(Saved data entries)
************

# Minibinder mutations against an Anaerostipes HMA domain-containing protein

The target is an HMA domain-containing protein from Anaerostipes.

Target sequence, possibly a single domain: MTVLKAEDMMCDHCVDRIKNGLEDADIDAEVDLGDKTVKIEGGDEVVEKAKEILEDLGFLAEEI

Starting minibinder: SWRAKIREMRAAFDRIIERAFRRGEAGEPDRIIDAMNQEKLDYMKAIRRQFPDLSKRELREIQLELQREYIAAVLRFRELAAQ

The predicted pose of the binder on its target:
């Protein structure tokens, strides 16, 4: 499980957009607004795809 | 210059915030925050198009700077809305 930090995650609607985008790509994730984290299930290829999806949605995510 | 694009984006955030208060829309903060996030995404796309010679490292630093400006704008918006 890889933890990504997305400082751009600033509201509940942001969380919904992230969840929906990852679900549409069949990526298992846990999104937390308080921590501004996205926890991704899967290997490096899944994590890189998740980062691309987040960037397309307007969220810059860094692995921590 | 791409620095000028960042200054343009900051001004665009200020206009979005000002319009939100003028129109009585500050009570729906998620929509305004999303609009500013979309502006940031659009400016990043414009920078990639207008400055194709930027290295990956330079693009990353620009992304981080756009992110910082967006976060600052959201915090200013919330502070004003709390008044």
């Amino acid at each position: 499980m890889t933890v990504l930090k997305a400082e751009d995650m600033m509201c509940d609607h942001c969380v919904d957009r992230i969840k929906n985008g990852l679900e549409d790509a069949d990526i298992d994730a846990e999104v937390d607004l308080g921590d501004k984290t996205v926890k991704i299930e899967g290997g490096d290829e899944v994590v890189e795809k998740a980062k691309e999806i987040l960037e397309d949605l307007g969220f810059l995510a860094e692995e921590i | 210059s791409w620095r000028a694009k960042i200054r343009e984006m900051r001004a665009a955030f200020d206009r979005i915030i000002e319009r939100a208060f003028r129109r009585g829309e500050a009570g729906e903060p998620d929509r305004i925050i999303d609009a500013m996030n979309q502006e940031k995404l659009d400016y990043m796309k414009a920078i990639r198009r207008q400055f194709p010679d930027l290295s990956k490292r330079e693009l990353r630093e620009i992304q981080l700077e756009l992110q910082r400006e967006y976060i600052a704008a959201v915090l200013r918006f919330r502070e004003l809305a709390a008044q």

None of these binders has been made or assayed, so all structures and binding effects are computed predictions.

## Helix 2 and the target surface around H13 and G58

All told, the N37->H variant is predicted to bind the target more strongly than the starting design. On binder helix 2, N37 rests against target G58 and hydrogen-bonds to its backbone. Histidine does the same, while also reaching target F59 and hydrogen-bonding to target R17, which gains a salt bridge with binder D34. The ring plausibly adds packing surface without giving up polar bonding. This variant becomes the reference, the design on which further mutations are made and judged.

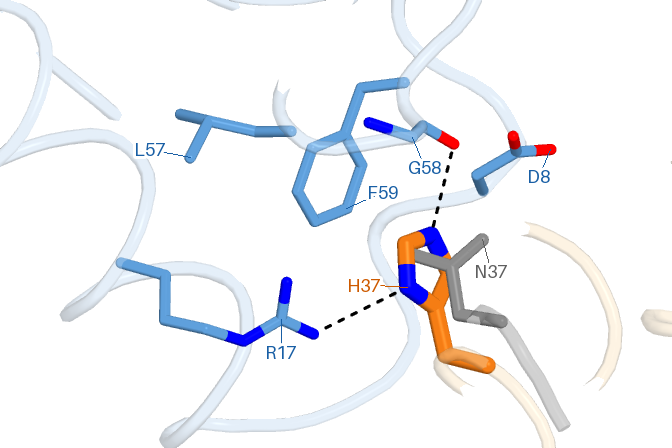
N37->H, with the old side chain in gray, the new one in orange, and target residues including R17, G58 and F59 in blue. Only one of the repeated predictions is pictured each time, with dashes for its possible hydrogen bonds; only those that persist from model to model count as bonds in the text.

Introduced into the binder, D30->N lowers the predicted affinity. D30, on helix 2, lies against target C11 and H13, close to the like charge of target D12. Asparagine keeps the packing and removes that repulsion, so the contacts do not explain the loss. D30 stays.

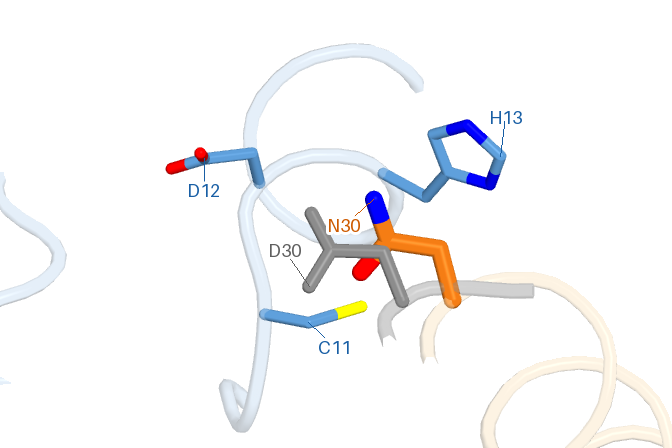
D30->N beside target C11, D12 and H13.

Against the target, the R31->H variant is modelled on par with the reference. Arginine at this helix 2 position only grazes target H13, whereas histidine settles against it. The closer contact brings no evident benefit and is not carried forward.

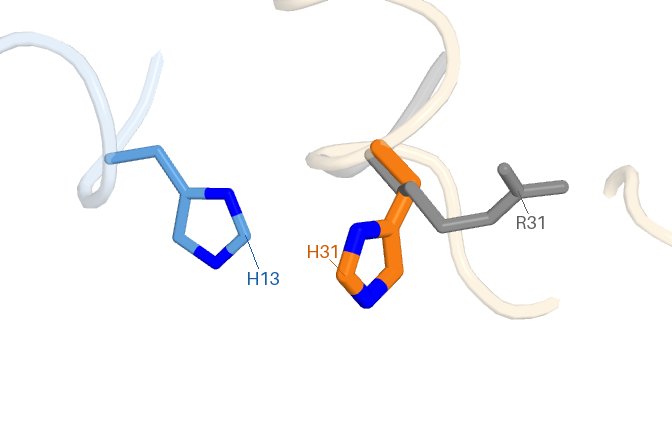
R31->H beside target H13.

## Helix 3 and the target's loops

************

— YOUR GOAL —
When you reach the line that contains "Against the target, the" in the records above, copy it and every line after it exactly through the last one, leaving out the pictures.

— ANSWER AREA —
Against the target, the R31->H variant is modelled on par with the reference. Arginine at this helix 2 position only grazes target H13, whereas histidine settles against it. The closer contact brings no evident benefit and is not carried forward.

R31->H beside target H13.

## Helix 3 and the target's loops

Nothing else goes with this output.